*EXERCISE DIRECTIONS*: From the entries below, reproduce exactly the lines from the one with "Light-chain S32R near" through the one with "The lysine version", both included, without images.

*INPUT MATERIAL*:

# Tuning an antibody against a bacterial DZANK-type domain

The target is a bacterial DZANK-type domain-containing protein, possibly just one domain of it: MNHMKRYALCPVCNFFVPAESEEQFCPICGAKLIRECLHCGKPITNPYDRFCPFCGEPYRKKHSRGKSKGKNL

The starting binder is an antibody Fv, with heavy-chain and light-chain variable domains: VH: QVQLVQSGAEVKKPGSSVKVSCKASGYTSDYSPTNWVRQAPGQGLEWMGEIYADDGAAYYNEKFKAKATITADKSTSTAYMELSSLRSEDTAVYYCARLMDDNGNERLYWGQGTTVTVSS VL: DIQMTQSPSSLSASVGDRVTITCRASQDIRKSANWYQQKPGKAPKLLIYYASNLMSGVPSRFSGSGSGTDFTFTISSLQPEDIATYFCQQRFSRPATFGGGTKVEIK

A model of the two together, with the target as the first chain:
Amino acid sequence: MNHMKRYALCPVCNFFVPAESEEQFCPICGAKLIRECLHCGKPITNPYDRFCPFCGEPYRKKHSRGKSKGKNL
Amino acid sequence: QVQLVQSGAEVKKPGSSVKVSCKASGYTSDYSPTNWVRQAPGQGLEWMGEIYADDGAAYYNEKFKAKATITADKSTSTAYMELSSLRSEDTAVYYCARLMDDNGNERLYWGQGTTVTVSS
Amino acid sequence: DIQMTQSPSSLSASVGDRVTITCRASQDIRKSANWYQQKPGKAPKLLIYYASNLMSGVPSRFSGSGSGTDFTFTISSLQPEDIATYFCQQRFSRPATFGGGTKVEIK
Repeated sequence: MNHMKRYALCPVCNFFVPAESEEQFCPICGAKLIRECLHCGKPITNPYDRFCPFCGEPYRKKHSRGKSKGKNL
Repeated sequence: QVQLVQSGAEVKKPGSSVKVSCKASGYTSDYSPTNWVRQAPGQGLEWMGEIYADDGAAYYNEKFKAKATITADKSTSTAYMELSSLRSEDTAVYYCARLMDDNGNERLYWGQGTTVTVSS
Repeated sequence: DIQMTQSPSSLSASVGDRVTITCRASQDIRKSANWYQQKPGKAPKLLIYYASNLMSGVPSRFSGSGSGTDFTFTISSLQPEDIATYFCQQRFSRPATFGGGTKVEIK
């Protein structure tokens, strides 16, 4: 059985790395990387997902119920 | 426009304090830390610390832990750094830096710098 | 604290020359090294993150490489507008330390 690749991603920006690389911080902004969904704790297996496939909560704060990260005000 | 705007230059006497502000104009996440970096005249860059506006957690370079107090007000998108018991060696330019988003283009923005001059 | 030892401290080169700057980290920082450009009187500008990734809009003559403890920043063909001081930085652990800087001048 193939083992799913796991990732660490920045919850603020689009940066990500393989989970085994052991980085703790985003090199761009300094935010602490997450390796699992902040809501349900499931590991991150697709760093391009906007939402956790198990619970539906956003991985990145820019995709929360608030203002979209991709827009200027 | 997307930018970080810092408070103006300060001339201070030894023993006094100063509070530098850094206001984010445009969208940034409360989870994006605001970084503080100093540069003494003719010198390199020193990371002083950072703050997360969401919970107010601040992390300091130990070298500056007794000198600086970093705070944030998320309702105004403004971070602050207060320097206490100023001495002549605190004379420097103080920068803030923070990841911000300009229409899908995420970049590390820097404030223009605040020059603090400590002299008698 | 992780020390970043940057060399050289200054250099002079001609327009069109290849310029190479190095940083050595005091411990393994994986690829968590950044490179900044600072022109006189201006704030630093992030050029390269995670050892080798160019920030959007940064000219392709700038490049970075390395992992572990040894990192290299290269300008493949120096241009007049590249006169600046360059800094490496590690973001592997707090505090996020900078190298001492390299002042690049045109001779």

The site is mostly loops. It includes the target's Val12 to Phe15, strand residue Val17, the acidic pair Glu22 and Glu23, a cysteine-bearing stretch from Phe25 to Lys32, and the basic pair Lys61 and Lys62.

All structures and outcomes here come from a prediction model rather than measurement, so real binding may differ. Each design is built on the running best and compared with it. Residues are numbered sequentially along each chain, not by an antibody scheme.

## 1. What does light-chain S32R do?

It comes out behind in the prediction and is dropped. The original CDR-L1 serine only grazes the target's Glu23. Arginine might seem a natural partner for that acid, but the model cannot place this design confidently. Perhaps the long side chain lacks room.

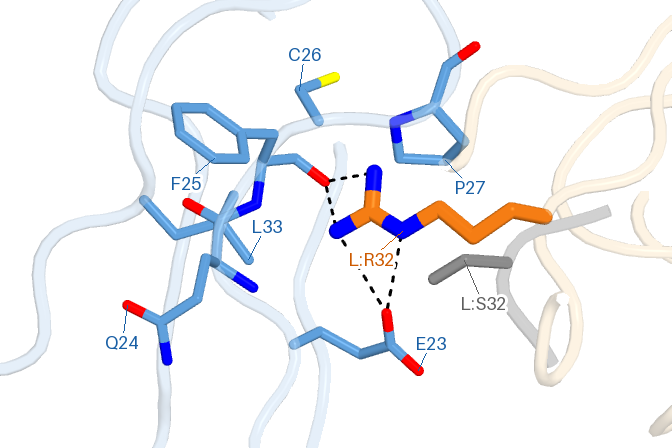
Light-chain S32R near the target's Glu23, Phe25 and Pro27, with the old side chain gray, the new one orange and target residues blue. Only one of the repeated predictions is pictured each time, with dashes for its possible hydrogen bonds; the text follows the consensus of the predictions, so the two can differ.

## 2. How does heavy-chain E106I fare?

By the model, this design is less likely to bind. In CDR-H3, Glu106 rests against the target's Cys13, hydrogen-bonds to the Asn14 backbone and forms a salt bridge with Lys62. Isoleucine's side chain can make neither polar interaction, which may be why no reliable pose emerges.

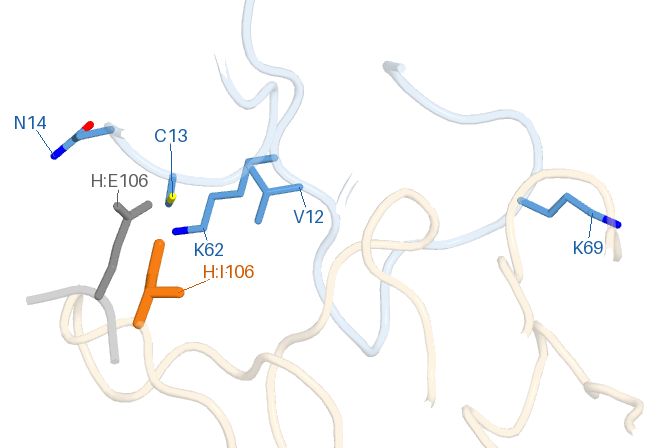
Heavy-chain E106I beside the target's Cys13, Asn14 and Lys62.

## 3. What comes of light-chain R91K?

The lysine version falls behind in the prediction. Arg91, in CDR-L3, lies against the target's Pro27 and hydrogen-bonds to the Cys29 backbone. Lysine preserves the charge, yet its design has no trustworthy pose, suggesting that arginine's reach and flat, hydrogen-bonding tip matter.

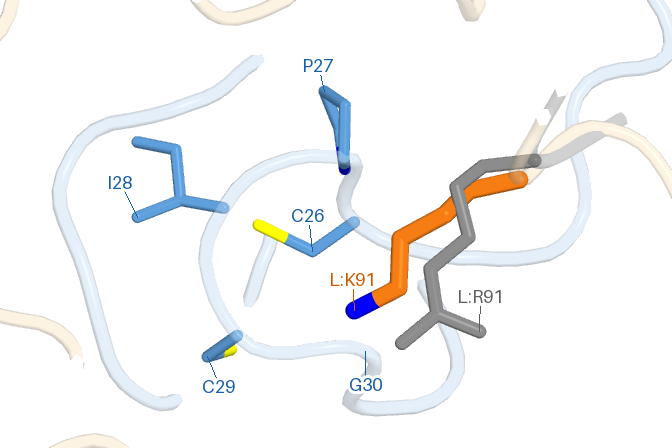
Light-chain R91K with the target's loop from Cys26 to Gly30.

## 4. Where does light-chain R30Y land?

*EXERCISE RESULT*:
Light-chain S32R near the target's Glu23, Phe25 and Pro27, with the old side chain gray, the new one orange and target residues blue. Only one of the repeated predictions is pictured each time, with dashes for its possible hydrogen bonds; the text follows the consensus of the predictions, so the two can differ.

## 2. How does heavy-chain E106I fare?

By the model, this design is less likely to bind. In CDR-H3, Glu106 rests against the target's Cys13, hydrogen-bonds to the Asn14 backbone and forms a salt bridge with Lys62. Isoleucine's side chain can make neither polar interaction, which may be why no reliable pose emerges.

Heavy-chain E106I beside the target's Cys13, Asn14 and Lys62.

## 3. What comes of light-chain R91K?

The lysine version falls behind in the prediction. Arg91, in CDR-L3, lies against the target's Pro27 and hydrogen-bonds to the Cys29 backbone. Lysine preserves the charge, yet its design has no trustworthy pose, suggesting that arginine's reach and flat, hydrogen-bonding tip matter.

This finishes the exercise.